The circus is in town — if only as part of a promotional tour for next year’s season.
A recent survey showing potential winners in the 2019 elections for the Senate has started a lot of talk about who is running, who is likely to win, who is looking at a loss.
But it’s a circus with many (very many) familiar faces, featuring the same familiar (very familiar) acts.
The Top 20 in the survey includes seven reelectionists: Grace Poe, Cynthia Villar, Nancy Binay, Juan Edgardo Angara, Benigno Aquino IV, JV Ejercito, and Senate President Aquilino Pimentel III. (Pimentel is a special case because he is already on his second term but served only roughly the second half of his first term.)
The list also includes eight former senators who may seek a comeback: Pia Cayetano, Jinggoy Estrada, Ferdinand Marcos Jr., Lito Lapid, Mar Roxas, Sergio Osmeña III, Ramon Revilla Jr. and Teofisto Guingona III. (If Marcos runs, his election protest against Vice President Leni Robredo will be deemed withdrawn.)
All together, that’s three-fourths of the Top 20 list.
Aside from TV and radio anchor Erwin Tulfo, current or former public officials with a national profile fill the rest of the list: Davao City Mayor Sara Duterte-Carpio, Philippine National Police chief Ronald dela Rosa, Quezon City Mayor Herbert Bautista and former Manila vice mayor Isko Moreno.
Only two names may be considered a surprise: Duterte-Carpio and Tulfo. But a surprise only in the sense that their political ambition for high national office is still an unknown factor.
Their celebrity is now nationwide, in large part because of their close association with a popular President Duterte.
The Top 20 list shows that durable national renown, for whatever reason, and achieved in whatever field or discipline, is still the best indicator of success in a Senate race.

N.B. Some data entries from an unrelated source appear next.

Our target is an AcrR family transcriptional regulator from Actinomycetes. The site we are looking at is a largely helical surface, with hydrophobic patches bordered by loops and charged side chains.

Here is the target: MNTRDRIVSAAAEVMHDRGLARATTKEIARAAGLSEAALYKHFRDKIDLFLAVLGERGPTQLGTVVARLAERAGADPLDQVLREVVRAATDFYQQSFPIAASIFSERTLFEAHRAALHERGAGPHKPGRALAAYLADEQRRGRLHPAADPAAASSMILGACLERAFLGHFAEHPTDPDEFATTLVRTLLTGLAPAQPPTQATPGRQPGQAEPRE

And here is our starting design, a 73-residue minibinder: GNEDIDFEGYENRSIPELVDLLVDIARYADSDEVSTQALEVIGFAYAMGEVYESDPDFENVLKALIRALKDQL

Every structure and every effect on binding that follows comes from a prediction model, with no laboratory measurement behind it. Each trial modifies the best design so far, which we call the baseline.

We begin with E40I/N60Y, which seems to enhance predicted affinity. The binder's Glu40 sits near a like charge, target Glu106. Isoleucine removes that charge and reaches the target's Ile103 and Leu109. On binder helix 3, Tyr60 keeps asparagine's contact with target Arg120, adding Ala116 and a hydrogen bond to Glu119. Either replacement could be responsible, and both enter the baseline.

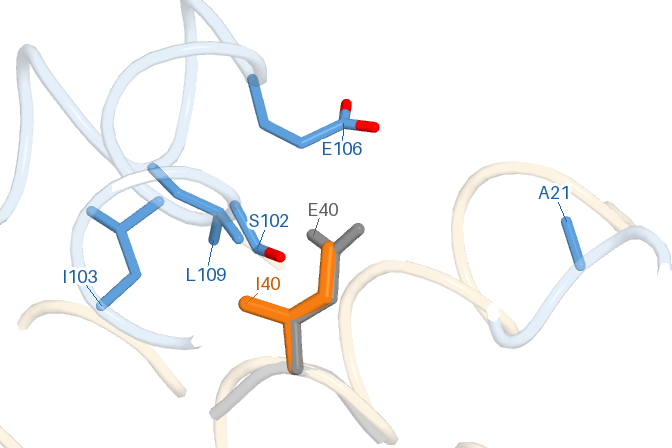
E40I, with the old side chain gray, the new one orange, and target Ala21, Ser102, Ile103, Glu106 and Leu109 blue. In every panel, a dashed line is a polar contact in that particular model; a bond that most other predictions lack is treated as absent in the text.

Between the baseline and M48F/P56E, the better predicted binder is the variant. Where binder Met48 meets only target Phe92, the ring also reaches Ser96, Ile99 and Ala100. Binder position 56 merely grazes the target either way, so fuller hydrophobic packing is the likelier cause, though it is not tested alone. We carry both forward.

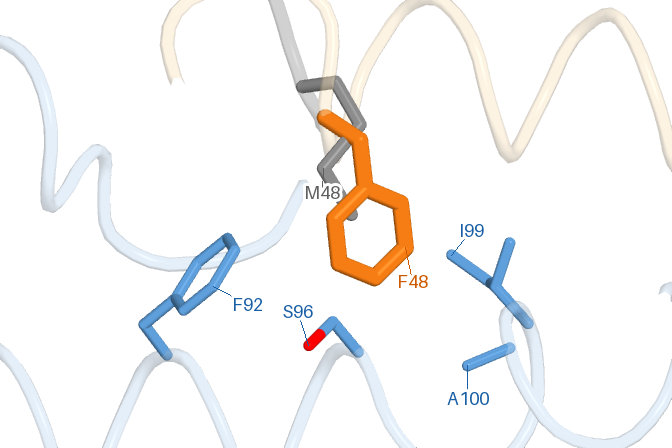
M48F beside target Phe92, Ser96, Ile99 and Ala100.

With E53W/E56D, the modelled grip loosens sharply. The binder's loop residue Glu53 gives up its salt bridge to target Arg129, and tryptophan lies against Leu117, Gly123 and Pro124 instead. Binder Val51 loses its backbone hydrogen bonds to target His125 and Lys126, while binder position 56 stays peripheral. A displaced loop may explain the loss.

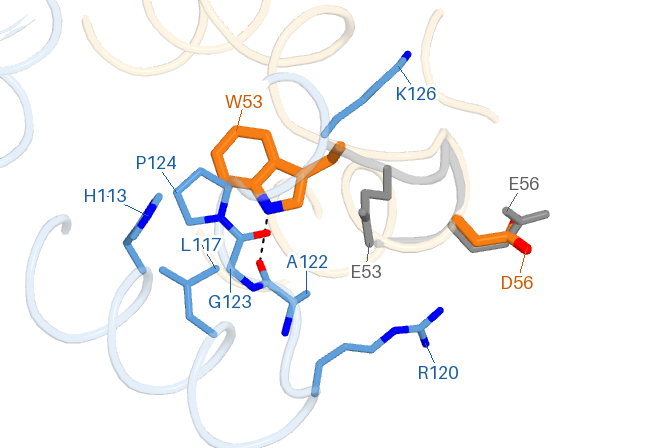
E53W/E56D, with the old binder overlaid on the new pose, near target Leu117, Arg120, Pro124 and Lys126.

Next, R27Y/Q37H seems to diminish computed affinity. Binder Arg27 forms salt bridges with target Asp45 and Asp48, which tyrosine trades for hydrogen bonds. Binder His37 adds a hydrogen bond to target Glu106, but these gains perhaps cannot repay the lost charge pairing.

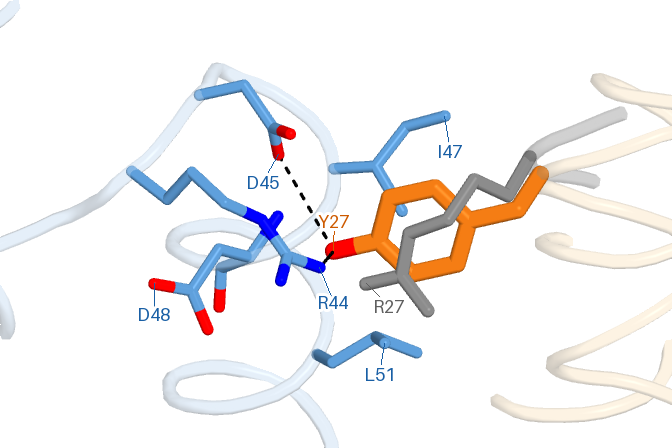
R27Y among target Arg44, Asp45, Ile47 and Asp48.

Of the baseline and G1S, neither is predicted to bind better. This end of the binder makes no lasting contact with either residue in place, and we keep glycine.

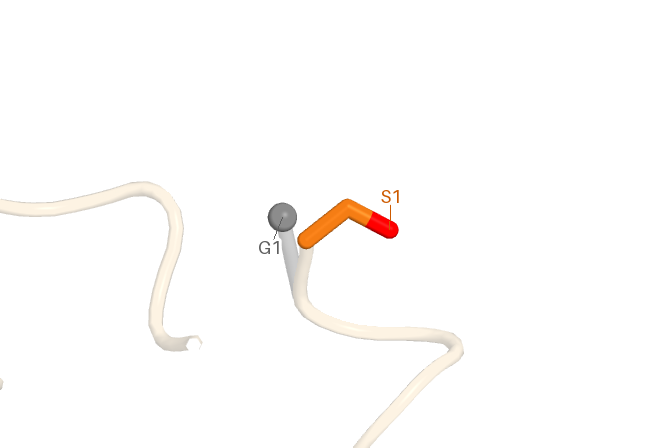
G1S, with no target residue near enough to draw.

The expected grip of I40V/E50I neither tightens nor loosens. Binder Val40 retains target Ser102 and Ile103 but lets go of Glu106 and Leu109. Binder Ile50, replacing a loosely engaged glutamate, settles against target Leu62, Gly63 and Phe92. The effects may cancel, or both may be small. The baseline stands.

To be sure, appearing in the list a year and a half before elections is only a qualified form of success; our election history shows that front-runners often fall out of favor and that even candidates with virtually no chance of winning (for instance, the first Senate runs of Foreign Secretary Alan Peter Cayetano and second-term senator Antonio Trillanes IV) still manage to end up in the winners’ circle).
But appearing in the Top 20 is what we may call an enabling achievement: It allows those who do have senatorial ambitions to begin raising funds for a candidacy, which in turn allows those on the list to multiply their chances of winning. It is (depending on one’s point of view) either a virtuous circle or a vicious one.
An irrepressible Mayor Duterte-Carpio was quick to tease the possibilities of a Senate run. “President Duterte’s enemies should not annoy me, then my slot should become available to all the yellows,” she said, promising in the next breath to run for the Senate if her father’s critics continue to be an annoyance.
The mayor hardly gets any criticism, especially compared to her father, so she must be referring to continuing criticism of the President as her red line.
And Estrada, now enjoying bail while awaiting his plunder trial, also took the occasion to say he was going on a nationwide gratitude tour, to thank his supporters for keeping faith in him.
But this is one of those all-too-familiar acts in the triennial circus we know all too well: The tour is an opportunity to begin the groundwork for a return to the Senate, without being technically labeled as electioneering.
(It is interesting to note that his brother, Senator Ejercito, who is an incumbent and active on social media, earned a 26-percent rating (that is, 26 percent of those surveyed said they will vote for him), while Estrada, who was in detention for the last couple of years, received 28 percent. This will fuel stepsibling rivalry speculation all over again—again, part of the same old circus, but an effective part.)
The real question, though, is: Will there be elections for the Senate in 2019?
The Charter change express in the House of Representatives looks ready to ram the Senate right to the ground. If that happens, then all this talk and activity, which engages the attention of our highly political culture, is just the Roman version of organized distraction: bread and circuses.